## WHAT THE TASK REQUIRES
Repeat every record below exactly, but leave out any pictures.

## GIVEN ENTRIES

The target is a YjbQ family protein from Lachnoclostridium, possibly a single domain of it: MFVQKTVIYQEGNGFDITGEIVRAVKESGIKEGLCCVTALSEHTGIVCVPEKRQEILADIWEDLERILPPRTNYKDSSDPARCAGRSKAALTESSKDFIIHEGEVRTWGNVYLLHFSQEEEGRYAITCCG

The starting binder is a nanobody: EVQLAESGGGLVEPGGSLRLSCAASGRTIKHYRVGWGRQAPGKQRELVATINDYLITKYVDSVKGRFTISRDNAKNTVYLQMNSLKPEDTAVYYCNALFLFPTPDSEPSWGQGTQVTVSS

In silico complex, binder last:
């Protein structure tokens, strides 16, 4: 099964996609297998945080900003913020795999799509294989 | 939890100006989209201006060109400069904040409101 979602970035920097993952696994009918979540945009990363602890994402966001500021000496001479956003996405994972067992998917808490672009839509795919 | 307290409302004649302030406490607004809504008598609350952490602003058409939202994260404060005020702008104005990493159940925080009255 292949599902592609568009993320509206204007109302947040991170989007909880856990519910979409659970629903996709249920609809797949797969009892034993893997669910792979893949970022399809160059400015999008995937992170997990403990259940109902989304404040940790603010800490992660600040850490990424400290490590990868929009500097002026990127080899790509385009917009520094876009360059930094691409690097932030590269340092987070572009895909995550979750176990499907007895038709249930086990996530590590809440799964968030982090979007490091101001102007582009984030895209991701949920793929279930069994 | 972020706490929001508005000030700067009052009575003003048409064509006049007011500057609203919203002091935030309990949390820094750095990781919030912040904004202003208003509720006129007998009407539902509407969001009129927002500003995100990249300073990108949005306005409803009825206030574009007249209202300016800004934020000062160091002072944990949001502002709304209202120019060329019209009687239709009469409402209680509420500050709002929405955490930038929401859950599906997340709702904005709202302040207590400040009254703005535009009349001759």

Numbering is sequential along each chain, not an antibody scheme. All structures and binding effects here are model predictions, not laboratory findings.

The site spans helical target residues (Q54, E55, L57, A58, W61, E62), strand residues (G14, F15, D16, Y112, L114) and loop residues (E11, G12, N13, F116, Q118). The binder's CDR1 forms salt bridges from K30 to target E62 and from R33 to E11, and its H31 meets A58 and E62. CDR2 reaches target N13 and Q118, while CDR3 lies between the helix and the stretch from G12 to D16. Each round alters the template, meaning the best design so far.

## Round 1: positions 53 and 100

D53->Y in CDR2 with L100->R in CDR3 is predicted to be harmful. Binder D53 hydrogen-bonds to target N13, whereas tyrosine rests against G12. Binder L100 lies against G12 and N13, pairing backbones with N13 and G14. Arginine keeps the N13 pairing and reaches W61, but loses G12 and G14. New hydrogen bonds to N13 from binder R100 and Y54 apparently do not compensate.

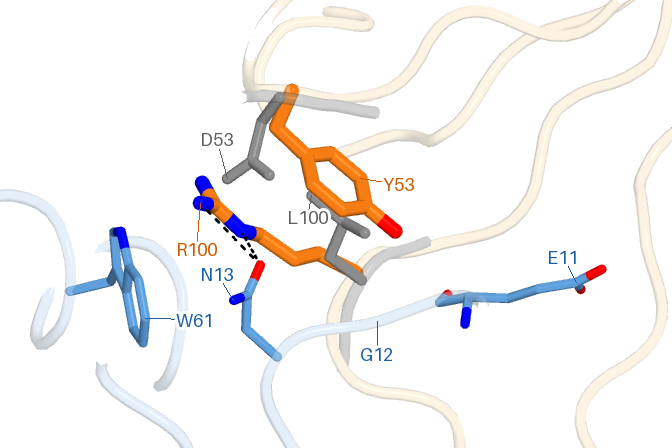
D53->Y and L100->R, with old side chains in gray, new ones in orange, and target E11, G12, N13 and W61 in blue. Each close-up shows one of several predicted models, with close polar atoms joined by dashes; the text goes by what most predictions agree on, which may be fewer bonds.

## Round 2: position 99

## RESPONSE BOX
The target is a YjbQ family protein from Lachnoclostridium, possibly a single domain of it: MFVQKTVIYQEGNGFDITGEIVRAVKESGIKEGLCCVTALSEHTGIVCVPEKRQEILADIWEDLERILPPRTNYKDSSDPARCAGRSKAALTESSKDFIIHEGEVRTWGNVYLLHFSQEEEGRYAITCCG

The starting binder is a nanobody: EVQLAESGGGLVEPGGSLRLSCAASGRTIKHYRVGWGRQAPGKQRELVATINDYLITKYVDSVKGRFTISRDNAKNTVYLQMNSLKPEDTAVYYCNALFLFPTPDSEPSWGQGTQVTVSS

In silico complex, binder last:
């Protein structure tokens, strides 16, 4: 099964996609297998945080900003913020795999799509294989 | 939890100006989209201006060109400069904040409101 979602970035920097993952696994009918979540945009990363602890994402966001500021000496001479956003996405994972067992998917808490672009839509795919 | 307290409302004649302030406490607004809504008598609350952490602003058409939202994260404060005020702008104005990493159940925080009255 292949599902592609568009993320509206204007109302947040991170989007909880856990519910979409659970629903996709249920609809797949797969009892034993893997669910792979893949970022399809160059400015999008995937992170997990403990259940109902989304404040940790603010800490992660600040850490990424400290490590990868929009500097002026990127080899790509385009917009520094876009360059930094691409690097932030590269340092987070572009895909995550979750176990499907007895038709249930086990996530590590809440799964968030982090979007490091101001102007582009984030895209991701949920793929279930069994 | 972020706490929001508005000030700067009052009575003003048409064509006049007011500057609203919203002091935030309990949390820094750095990781919030912040904004202003208003509720006129007998009407539902509407969001009129927002500003995100990249300073990108949005306005409803009825206030574009007249209202300016800004934020000062160091002072944990949001502002709304209202120019060329019209009687239709009469409402209680509420500050709002929405955490930038929401859950599906997340709702904005709202302040207590400040009254703005535009009349001759």

Numbering is sequential along each chain, not an antibody scheme. All structures and binding effects here are model predictions, not laboratory findings.

The site spans helical target residues (Q54, E55, L57, A58, W61, E62), strand residues (G14, F15, D16, Y112, L114) and loop residues (E11, G12, N13, F116, Q118). The binder's CDR1 forms salt bridges from K30 to target E62 and from R33 to E11, and its H31 meets A58 and E62. CDR2 reaches target N13 and Q118, while CDR3 lies between the helix and the stretch from G12 to D16. Each round alters the template, meaning the best design so far.

## Round 1: positions 53 and 100

D53->Y in CDR2 with L100->R in CDR3 is predicted to be harmful. Binder D53 hydrogen-bonds to target N13, whereas tyrosine rests against G12. Binder L100 lies against G12 and N13, pairing backbones with N13 and G14. Arginine keeps the N13 pairing and reaches W61, but loses G12 and G14. New hydrogen bonds to N13 from binder R100 and Y54 apparently do not compensate.

D53->Y and L100->R, with old side chains in gray, new ones in orange, and target E11, G12, N13 and W61 in blue. Each close-up shows one of several predicted models, with close polar atoms joined by dashes; the text goes by what most predictions agree on, which may be fewer bonds.

## Round 2: position 99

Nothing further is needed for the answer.